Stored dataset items
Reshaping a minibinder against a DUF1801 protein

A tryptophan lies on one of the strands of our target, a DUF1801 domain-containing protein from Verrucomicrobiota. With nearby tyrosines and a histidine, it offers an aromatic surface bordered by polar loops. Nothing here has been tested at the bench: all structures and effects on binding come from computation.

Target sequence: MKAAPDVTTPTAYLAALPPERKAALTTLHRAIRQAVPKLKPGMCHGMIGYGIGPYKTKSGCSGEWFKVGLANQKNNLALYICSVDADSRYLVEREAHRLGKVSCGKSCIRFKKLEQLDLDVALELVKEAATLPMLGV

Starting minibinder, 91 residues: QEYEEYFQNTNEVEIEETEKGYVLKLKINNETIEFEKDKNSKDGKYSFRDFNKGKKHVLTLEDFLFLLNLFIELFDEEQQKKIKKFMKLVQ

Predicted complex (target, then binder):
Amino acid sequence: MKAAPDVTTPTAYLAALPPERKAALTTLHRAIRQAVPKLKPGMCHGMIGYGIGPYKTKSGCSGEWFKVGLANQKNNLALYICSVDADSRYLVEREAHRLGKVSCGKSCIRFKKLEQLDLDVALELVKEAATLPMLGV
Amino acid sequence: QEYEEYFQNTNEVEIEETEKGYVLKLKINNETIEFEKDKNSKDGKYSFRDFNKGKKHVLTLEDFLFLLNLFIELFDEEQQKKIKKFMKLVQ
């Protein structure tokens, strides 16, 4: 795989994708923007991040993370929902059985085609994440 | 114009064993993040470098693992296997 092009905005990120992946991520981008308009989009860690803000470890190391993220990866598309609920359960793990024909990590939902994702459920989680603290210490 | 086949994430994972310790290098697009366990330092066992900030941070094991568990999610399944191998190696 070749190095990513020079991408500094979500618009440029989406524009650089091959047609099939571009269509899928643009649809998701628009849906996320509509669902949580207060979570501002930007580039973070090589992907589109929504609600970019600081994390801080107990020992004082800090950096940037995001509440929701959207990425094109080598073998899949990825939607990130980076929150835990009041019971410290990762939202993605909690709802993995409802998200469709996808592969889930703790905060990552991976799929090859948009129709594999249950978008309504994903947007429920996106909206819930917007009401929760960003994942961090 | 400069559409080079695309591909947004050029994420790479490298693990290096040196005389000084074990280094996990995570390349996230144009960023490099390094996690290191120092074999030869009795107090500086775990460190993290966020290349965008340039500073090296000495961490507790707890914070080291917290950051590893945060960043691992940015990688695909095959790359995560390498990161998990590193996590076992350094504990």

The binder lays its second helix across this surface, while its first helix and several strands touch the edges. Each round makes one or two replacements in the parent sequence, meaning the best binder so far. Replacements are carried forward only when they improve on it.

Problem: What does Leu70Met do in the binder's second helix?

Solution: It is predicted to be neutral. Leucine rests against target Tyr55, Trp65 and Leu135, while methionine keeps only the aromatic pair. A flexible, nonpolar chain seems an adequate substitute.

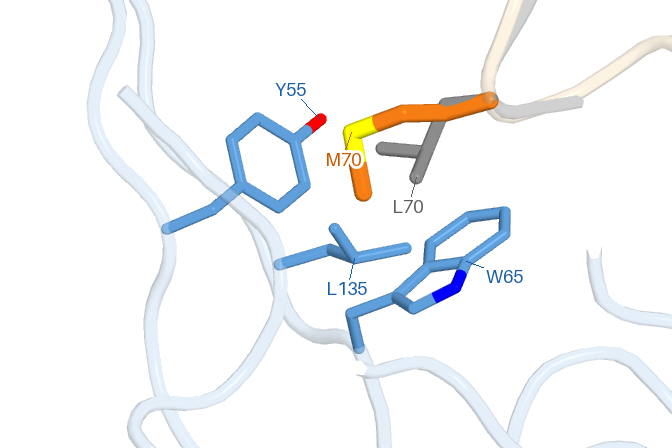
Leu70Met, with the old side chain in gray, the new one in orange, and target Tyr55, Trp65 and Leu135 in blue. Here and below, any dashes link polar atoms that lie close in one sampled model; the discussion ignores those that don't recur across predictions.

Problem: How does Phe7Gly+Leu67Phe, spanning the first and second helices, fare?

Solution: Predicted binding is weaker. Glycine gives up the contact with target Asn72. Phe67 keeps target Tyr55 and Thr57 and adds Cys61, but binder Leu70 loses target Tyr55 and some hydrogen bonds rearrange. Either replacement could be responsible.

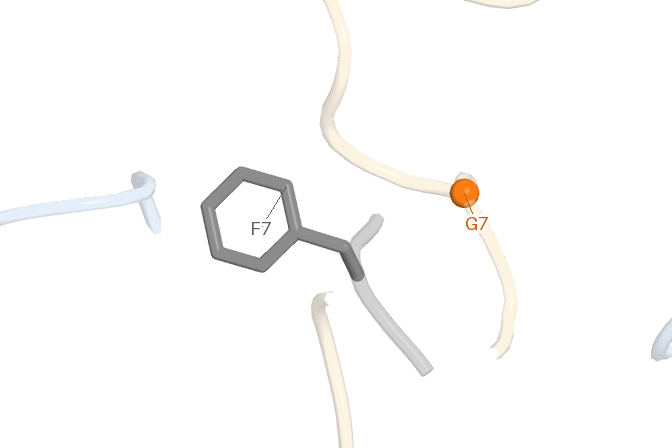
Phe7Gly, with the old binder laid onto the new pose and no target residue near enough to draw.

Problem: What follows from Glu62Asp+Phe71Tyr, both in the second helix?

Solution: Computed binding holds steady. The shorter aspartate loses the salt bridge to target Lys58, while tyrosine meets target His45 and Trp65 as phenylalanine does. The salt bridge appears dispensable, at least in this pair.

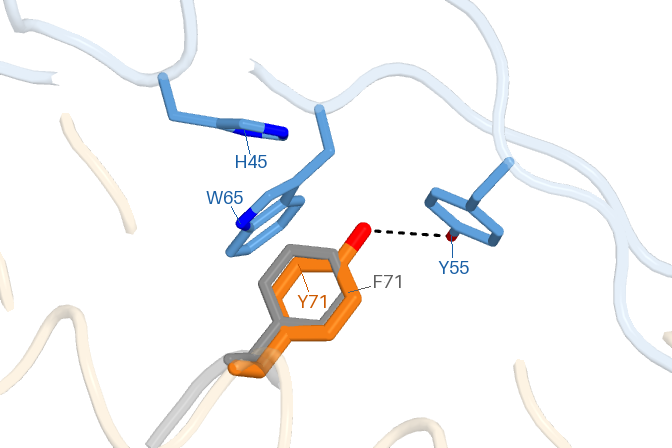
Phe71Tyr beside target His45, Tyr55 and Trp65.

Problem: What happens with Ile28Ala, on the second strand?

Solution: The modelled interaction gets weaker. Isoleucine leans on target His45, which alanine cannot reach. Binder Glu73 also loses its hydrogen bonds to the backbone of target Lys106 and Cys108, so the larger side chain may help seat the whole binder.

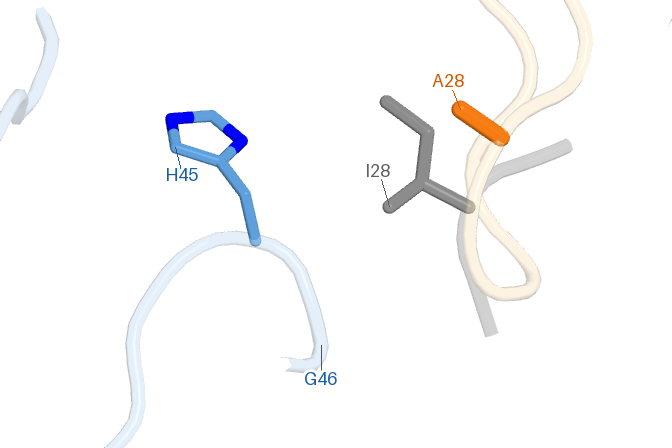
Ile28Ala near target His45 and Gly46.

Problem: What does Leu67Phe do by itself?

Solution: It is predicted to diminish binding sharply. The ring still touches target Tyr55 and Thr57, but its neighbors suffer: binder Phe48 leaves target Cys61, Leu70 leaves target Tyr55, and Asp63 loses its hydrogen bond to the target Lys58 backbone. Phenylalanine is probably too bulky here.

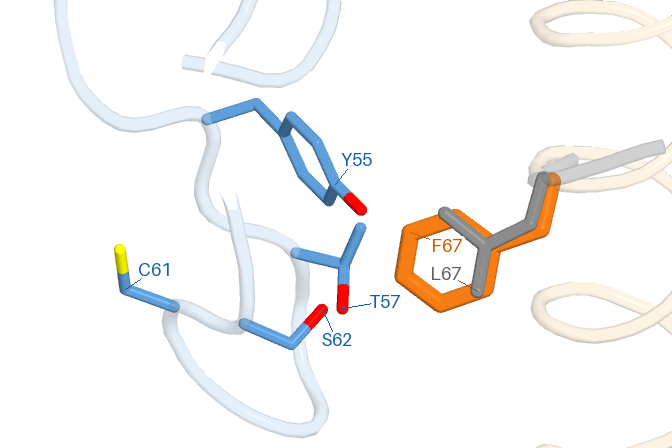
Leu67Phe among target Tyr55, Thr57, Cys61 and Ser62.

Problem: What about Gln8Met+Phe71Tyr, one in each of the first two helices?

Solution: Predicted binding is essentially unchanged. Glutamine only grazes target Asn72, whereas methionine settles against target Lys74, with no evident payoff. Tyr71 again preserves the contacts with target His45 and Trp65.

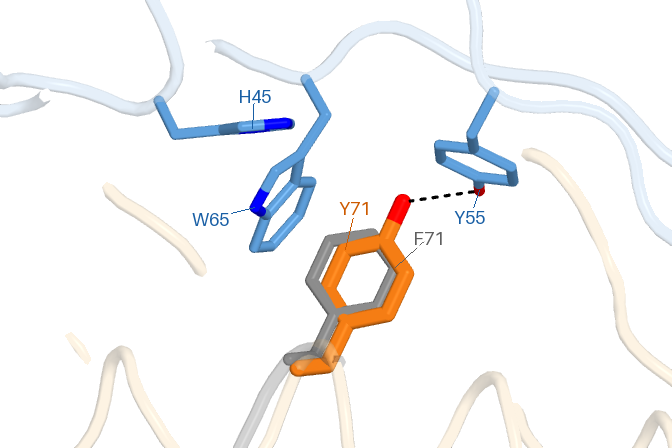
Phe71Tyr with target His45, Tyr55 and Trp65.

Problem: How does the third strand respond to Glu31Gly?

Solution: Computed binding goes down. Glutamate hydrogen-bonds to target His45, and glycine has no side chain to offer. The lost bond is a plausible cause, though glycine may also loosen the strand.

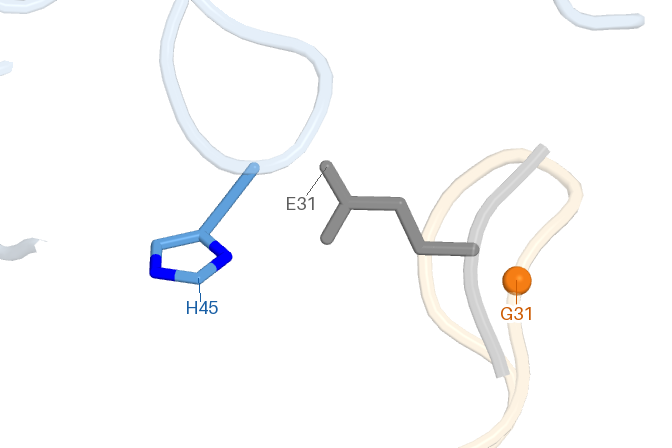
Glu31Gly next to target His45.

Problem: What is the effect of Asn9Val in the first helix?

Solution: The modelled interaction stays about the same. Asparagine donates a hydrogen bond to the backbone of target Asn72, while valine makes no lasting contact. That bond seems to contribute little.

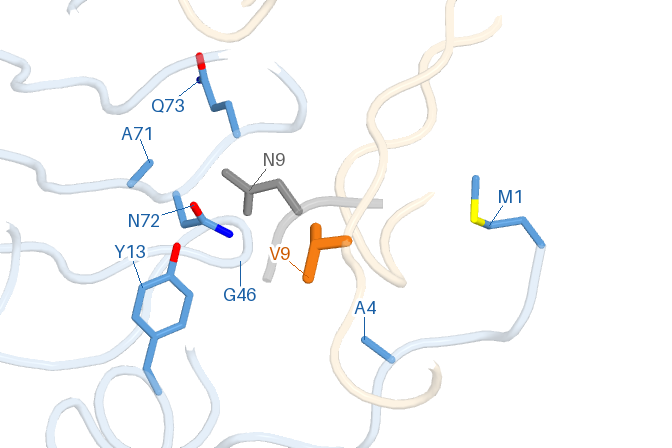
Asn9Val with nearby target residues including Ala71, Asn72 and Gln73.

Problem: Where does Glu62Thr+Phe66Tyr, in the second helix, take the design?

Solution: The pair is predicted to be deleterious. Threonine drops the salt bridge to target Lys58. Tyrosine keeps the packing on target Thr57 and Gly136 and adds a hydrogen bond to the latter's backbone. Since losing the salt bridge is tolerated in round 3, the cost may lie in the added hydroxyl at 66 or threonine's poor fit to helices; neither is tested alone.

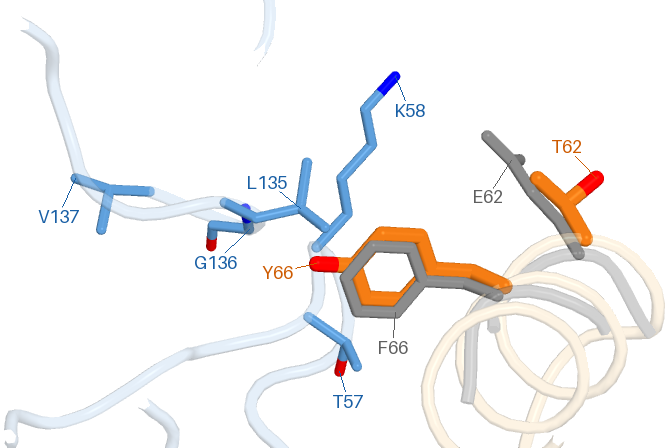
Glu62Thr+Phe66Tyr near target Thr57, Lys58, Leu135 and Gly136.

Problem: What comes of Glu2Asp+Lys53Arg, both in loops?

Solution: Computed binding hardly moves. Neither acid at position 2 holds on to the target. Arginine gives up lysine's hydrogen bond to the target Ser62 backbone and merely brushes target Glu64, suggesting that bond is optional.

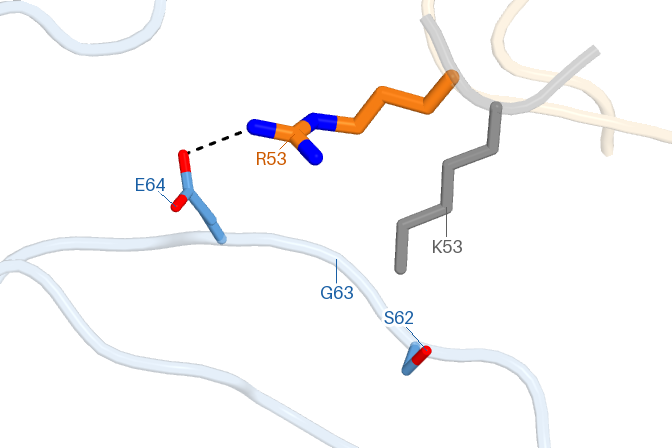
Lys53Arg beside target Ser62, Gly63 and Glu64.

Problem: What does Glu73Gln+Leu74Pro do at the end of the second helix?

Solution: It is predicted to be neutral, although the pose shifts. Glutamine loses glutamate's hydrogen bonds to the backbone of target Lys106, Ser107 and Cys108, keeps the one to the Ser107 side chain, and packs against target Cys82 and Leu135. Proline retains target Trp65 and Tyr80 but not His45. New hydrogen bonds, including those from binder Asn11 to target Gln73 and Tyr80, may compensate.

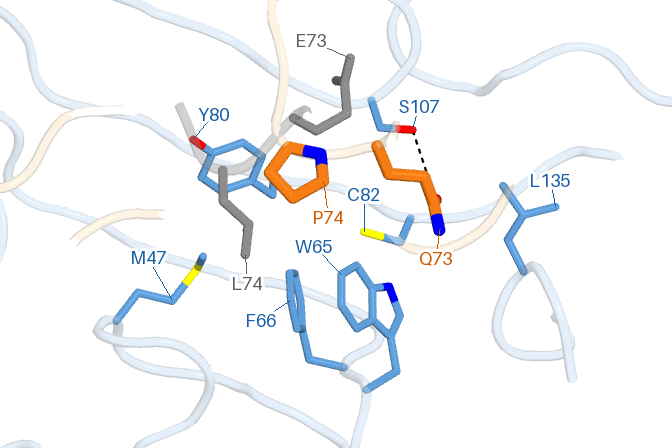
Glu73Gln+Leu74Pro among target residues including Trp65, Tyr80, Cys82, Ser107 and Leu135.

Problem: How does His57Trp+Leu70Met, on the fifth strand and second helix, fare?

Exercise requirements: The lines from the one with "Solution: The pair" to the end of the data above should be retyped exactly, both ends included, and pictures are to be left out.

Task solution:
Solution: The pair is predicted to be deleterious. Threonine drops the salt bridge to target Lys58. Tyrosine keeps the packing on target Thr57 and Gly136 and adds a hydrogen bond to the latter's backbone. Since losing the salt bridge is tolerated in round 3, the cost may lie in the added hydroxyl at 66 or threonine's poor fit to helices; neither is tested alone.

Glu62Thr+Phe66Tyr near target Thr57, Lys58, Leu135 and Gly136.

Problem: What comes of Glu2Asp+Lys53Arg, both in loops?

Solution: Computed binding hardly moves. Neither acid at position 2 holds on to the target. Arginine gives up lysine's hydrogen bond to the target Ser62 backbone and merely brushes target Glu64, suggesting that bond is optional.

Lys53Arg beside target Ser62, Gly63 and Glu64.

Problem: What does Glu73Gln+Leu74Pro do at the end of the second helix?

Solution: It is predicted to be neutral, although the pose shifts. Glutamine loses glutamate's hydrogen bonds to the backbone of target Lys106, Ser107 and Cys108, keeps the one to the Ser107 side chain, and packs against target Cys82 and Leu135. Proline retains target Trp65 and Tyr80 but not His45. New hydrogen bonds, including those from binder Asn11 to target Gln73 and Tyr80, may compensate.

Glu73Gln+Leu74Pro among target residues including Trp65, Tyr80, Cys82, Ser107 and Leu135.

Problem: How does His57Trp+Leu70Met, on the fifth strand and second helix, fare?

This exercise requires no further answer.